What pyramid will be studied
The regular hexagonal pyramid is a figure in space, which is limited by one equilateral and equiangular hexagon, and six identical triangles isosceles. These triangles can also be equilateral under certain conditions. This pyramid is shown below.
The same figure is depicted here, only in one case is it turned by a side face towards the reader, and in the other by a side edge.
The regular hexagonal pyramid has 7 faces, which were named above. She also owns 7 peaks and 12 edges. Unlike prisms, all pyramids have one particular vertex, which is formed by the intersection of side triangles. For the correct pyramid, it plays an important role, since the perpendicular is lowered from it to the base of the figure. Further, the height will be denoted by the letter h.

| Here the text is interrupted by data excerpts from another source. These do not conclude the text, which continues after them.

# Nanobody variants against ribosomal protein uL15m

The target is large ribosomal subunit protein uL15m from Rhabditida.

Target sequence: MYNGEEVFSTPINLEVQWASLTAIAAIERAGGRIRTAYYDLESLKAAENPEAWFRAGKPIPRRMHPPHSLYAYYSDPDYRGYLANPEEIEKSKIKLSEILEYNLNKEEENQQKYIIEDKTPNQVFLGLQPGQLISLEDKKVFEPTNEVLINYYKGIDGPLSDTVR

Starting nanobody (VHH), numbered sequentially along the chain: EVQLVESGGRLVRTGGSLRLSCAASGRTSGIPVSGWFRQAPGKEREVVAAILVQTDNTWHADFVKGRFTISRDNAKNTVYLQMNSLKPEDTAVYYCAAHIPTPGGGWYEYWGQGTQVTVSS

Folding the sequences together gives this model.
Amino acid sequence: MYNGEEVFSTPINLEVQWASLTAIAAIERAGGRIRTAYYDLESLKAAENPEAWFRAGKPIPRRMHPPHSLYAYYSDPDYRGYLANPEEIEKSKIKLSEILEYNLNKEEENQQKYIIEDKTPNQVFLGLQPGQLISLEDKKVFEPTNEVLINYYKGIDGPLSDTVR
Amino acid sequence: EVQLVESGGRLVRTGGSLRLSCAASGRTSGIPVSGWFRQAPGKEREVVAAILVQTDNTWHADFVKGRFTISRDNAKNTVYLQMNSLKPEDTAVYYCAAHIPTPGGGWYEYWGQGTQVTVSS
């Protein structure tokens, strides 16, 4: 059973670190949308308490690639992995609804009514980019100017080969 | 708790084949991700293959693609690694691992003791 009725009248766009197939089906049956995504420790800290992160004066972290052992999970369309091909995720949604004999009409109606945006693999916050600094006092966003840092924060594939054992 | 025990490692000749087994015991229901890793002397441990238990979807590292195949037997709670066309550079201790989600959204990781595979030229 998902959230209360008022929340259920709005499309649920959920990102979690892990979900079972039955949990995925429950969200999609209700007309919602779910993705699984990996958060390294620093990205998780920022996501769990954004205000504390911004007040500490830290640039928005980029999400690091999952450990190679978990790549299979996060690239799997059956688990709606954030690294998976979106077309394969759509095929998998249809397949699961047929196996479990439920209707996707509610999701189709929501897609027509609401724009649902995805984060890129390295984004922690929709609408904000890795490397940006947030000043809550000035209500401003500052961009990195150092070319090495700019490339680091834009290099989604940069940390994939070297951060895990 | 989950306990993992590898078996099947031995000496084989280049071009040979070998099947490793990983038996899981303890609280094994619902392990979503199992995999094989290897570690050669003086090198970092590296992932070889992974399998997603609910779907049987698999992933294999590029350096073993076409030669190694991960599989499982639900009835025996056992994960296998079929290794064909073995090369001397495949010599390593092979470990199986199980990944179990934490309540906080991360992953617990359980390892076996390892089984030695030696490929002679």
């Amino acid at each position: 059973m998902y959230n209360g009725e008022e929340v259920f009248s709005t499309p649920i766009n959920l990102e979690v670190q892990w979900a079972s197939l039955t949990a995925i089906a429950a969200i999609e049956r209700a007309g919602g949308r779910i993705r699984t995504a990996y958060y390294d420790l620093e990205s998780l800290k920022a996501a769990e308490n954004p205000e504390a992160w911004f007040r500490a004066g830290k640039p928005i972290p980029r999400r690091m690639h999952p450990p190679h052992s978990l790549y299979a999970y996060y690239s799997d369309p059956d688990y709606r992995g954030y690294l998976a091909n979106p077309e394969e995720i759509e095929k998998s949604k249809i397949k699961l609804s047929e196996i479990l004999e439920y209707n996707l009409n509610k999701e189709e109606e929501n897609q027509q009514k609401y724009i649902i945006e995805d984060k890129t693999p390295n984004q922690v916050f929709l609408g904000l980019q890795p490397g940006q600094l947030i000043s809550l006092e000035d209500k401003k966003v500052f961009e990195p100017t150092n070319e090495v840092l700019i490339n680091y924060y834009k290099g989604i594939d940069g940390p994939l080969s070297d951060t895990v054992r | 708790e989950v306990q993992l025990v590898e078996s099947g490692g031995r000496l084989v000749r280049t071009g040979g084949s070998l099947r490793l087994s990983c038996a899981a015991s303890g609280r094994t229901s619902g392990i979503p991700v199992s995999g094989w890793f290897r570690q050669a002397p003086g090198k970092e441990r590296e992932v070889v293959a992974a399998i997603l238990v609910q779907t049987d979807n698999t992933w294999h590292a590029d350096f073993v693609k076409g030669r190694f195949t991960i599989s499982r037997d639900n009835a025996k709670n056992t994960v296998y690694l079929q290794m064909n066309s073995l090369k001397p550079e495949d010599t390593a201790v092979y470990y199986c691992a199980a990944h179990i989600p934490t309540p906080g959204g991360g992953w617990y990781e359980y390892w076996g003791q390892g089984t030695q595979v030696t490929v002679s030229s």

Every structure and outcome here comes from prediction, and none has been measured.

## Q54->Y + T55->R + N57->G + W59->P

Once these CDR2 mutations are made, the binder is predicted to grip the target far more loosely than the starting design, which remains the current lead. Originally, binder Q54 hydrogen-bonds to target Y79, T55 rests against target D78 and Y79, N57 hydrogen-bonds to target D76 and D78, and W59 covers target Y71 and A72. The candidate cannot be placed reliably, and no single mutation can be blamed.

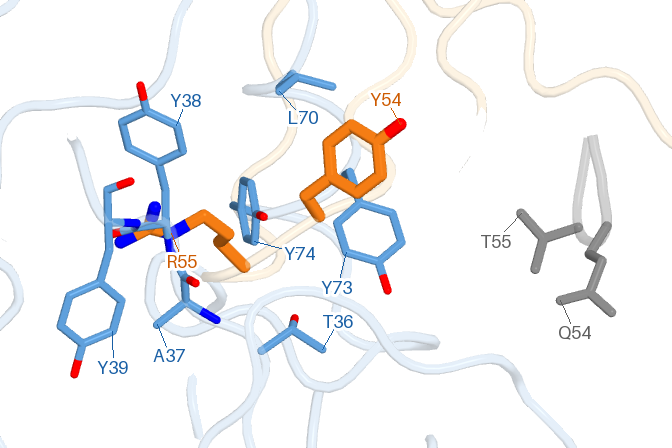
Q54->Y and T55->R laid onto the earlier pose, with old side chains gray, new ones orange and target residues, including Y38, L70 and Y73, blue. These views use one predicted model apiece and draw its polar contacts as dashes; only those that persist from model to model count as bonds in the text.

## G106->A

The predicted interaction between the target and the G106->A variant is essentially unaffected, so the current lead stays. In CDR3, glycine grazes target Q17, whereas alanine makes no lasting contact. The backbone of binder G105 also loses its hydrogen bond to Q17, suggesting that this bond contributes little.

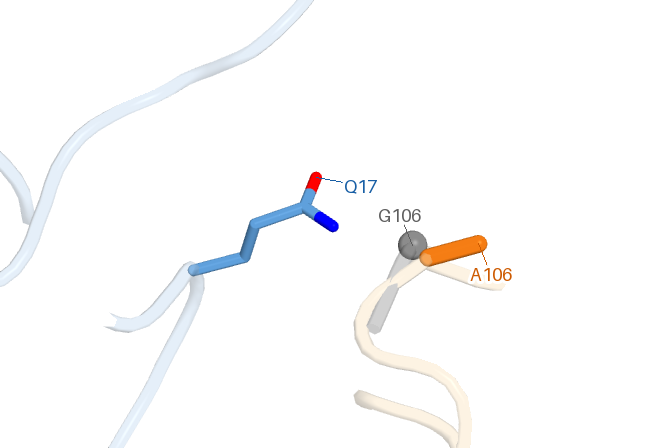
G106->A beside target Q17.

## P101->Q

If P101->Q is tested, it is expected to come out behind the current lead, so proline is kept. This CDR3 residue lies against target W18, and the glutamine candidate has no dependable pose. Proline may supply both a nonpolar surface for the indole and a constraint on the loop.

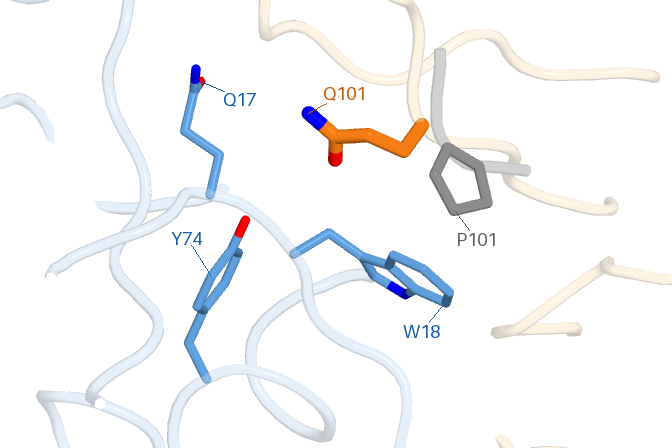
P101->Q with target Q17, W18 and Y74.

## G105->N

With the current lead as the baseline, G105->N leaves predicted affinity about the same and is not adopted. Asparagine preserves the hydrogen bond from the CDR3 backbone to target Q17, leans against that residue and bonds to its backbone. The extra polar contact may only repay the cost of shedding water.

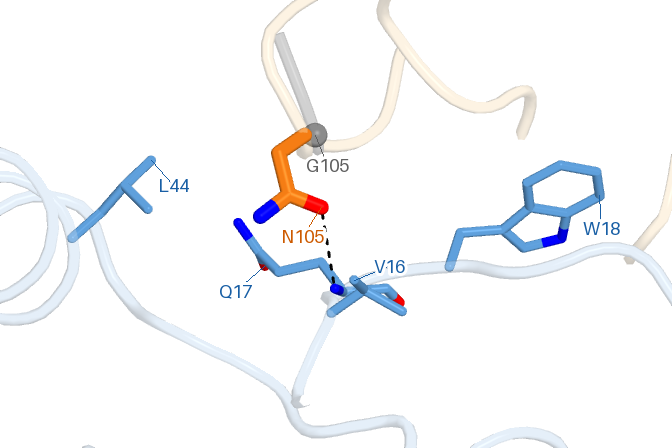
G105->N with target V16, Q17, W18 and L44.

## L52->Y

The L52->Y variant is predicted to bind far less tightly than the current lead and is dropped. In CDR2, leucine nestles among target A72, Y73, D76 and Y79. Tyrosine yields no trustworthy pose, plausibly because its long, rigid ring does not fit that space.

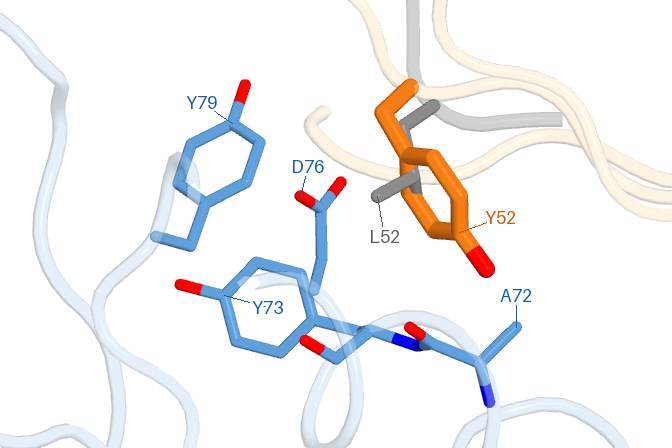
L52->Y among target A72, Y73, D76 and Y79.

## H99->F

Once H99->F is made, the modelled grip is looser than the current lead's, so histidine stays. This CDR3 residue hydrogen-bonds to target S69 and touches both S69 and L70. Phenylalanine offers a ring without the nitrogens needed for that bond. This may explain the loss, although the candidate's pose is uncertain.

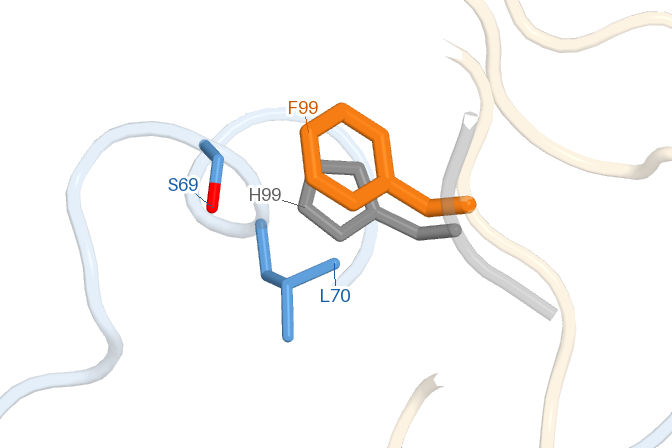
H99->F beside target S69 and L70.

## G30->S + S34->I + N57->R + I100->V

The pyramid shown is called correct for two reasons:
- at its base is a hexagon with equal lengths of sides a and with equal angles of 120 o ;
- the height of the pyramid h intersects the hexagon exactly in its center (the intersection point lies at the same distance from all sides and from all vertices of the hexagon).
Surface area
We begin to consider the properties of a regular hexagonal pyramid by determining its area. To do this, it is first useful to bring the scan pattern on a plane. Its schematic image is shown below.
It can be seen that the sweep area, and hence the entire surface of the figure in question, is equal to the sum of the areas of six identical triangles and one hexagon.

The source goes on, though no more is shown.